= What you will do =
Return, from the material below, each line in which the word "complex" is present.

─── Given entries

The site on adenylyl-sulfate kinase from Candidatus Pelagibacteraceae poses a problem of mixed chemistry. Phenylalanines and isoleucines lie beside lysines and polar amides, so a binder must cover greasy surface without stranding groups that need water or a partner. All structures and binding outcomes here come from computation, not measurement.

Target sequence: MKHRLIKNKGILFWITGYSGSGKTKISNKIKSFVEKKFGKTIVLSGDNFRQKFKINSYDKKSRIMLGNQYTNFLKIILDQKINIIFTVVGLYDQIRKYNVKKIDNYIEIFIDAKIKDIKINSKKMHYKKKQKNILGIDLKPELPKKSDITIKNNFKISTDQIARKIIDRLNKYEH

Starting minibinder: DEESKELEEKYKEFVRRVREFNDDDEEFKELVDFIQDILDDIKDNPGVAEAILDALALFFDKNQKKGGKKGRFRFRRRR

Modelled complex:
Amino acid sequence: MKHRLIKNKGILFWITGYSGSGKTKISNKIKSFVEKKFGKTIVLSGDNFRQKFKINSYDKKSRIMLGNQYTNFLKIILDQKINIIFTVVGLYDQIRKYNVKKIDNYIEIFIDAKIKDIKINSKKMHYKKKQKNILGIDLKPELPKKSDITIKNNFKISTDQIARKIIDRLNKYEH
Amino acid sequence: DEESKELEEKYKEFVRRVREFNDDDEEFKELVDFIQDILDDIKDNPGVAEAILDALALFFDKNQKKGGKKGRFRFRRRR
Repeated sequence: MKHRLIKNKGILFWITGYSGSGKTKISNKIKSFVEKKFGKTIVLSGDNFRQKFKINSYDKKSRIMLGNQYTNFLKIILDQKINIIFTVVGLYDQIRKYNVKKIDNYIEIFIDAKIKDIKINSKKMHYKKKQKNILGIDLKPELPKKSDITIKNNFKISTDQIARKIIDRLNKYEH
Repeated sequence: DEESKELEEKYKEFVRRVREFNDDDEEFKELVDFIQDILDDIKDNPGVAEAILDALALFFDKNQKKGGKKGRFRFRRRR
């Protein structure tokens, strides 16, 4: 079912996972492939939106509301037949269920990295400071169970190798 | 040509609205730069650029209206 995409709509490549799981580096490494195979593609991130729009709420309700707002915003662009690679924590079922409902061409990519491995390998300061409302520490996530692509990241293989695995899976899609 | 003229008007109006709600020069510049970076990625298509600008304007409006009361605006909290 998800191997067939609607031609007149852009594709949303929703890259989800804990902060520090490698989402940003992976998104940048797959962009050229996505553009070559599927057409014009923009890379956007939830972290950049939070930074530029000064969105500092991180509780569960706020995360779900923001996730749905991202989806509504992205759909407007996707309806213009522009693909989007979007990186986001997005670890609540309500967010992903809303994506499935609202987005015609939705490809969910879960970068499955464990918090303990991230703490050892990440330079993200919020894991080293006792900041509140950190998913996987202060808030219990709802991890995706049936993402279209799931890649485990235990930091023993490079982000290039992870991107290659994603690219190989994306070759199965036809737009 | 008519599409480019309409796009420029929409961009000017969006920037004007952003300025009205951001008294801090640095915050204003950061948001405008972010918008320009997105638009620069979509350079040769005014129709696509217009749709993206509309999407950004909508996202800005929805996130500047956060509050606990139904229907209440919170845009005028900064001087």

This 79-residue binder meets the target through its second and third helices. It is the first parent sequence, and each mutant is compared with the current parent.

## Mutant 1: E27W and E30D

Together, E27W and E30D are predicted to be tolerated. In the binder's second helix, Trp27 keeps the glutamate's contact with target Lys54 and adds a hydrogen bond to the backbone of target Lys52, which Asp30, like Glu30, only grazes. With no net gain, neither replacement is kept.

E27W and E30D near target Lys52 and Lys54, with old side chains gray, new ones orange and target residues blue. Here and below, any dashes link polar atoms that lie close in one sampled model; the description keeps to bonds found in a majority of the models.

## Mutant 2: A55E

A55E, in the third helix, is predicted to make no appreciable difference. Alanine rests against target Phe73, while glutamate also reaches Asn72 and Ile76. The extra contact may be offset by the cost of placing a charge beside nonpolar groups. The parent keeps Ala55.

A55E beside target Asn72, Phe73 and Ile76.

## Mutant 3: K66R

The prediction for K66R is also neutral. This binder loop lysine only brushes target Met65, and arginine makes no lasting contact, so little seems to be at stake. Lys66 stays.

──────
─── Given entries

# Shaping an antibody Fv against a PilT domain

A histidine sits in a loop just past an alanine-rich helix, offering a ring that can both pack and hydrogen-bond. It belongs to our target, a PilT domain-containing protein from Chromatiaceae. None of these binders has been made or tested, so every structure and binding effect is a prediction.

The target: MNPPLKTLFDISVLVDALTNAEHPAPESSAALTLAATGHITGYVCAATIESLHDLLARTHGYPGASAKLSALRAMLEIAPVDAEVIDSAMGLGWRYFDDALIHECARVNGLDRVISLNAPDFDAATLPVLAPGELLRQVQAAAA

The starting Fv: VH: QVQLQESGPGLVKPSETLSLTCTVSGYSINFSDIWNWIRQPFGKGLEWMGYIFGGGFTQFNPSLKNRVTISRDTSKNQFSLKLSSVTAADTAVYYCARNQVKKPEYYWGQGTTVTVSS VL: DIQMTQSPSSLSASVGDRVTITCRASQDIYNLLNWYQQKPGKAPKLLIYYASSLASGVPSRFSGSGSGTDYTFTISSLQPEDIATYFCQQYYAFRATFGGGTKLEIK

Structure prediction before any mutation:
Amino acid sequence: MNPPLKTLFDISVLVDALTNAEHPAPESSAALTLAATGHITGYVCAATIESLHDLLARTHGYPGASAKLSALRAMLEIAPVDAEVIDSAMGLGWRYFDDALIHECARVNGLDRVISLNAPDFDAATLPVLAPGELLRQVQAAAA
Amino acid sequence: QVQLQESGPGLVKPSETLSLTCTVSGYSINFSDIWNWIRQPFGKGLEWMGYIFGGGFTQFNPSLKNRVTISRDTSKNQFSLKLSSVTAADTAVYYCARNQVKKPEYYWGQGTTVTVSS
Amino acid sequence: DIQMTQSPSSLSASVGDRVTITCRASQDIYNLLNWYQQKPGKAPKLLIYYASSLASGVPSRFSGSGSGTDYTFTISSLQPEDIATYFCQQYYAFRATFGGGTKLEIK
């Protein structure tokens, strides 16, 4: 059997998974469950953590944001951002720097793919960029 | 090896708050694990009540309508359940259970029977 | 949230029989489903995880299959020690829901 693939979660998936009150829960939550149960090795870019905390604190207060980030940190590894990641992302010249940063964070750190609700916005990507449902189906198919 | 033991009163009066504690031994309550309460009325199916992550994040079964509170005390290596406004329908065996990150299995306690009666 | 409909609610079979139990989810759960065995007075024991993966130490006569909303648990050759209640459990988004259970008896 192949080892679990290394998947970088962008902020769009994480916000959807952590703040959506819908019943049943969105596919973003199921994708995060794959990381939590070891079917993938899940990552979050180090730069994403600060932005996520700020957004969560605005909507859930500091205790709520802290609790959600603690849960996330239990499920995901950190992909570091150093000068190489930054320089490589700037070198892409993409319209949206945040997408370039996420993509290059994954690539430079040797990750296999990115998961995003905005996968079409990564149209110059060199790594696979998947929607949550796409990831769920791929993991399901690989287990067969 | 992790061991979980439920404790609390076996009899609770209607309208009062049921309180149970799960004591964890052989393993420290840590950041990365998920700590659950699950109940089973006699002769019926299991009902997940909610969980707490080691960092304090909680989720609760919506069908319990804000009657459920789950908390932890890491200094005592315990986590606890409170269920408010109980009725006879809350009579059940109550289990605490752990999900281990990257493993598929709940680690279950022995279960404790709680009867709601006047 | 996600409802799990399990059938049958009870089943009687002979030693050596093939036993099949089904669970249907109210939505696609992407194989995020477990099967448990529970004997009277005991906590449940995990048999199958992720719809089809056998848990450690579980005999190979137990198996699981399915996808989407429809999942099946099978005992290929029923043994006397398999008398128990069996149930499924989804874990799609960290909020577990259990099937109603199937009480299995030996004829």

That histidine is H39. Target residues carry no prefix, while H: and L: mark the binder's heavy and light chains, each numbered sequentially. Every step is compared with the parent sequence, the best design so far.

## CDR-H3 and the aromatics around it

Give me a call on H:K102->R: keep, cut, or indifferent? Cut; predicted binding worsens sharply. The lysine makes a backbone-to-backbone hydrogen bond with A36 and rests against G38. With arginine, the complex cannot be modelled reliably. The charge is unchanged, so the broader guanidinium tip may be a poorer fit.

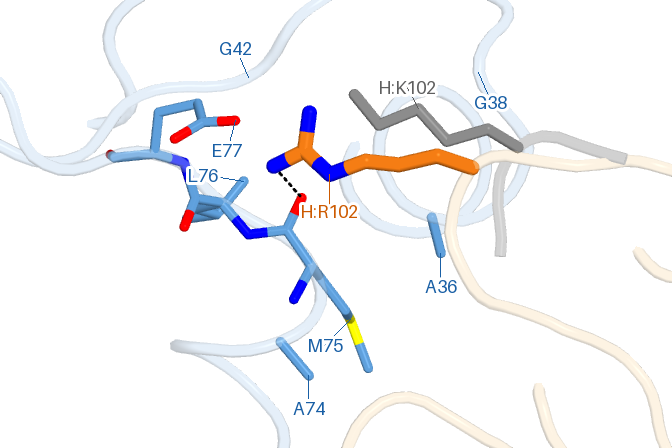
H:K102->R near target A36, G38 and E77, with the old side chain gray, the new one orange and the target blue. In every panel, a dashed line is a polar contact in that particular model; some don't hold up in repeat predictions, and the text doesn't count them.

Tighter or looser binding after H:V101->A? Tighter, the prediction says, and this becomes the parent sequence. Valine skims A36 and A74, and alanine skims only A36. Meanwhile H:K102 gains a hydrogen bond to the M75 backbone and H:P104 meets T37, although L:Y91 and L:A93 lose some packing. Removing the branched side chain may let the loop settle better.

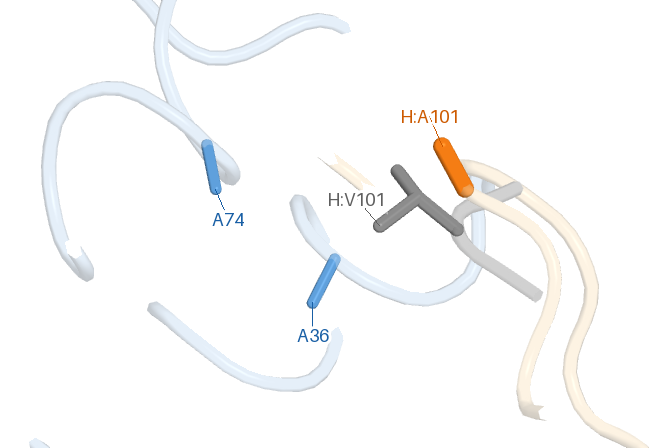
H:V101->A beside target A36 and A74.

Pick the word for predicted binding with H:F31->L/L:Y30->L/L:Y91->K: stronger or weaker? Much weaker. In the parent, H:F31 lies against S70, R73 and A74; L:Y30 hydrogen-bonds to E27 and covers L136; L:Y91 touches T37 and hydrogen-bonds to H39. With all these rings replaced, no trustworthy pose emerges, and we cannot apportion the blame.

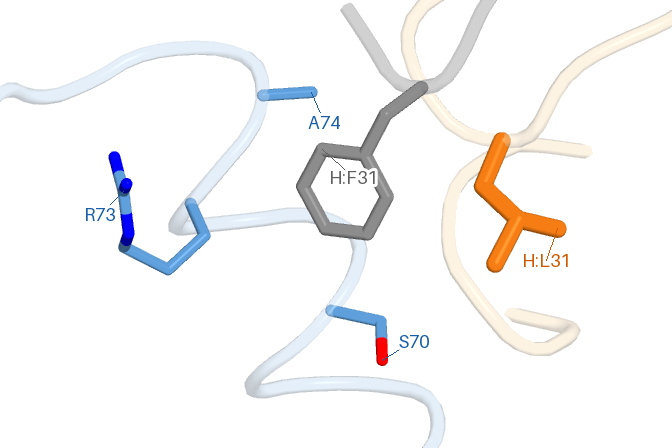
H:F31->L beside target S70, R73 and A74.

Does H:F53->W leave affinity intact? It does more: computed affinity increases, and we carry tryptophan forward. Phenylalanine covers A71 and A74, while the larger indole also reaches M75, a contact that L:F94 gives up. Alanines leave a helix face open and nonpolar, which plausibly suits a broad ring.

──────

= Output of the exercise =
Modelled complex:
Give me a call on H:K102->R: keep, cut, or indifferent? Cut; predicted binding worsens sharply. The lysine makes a backbone-to-backbone hydrogen bond with A36 and rests against G38. With arginine, the complex cannot be modelled reliably. The charge is unchanged, so the broader guanidinium tip may be a poorer fit.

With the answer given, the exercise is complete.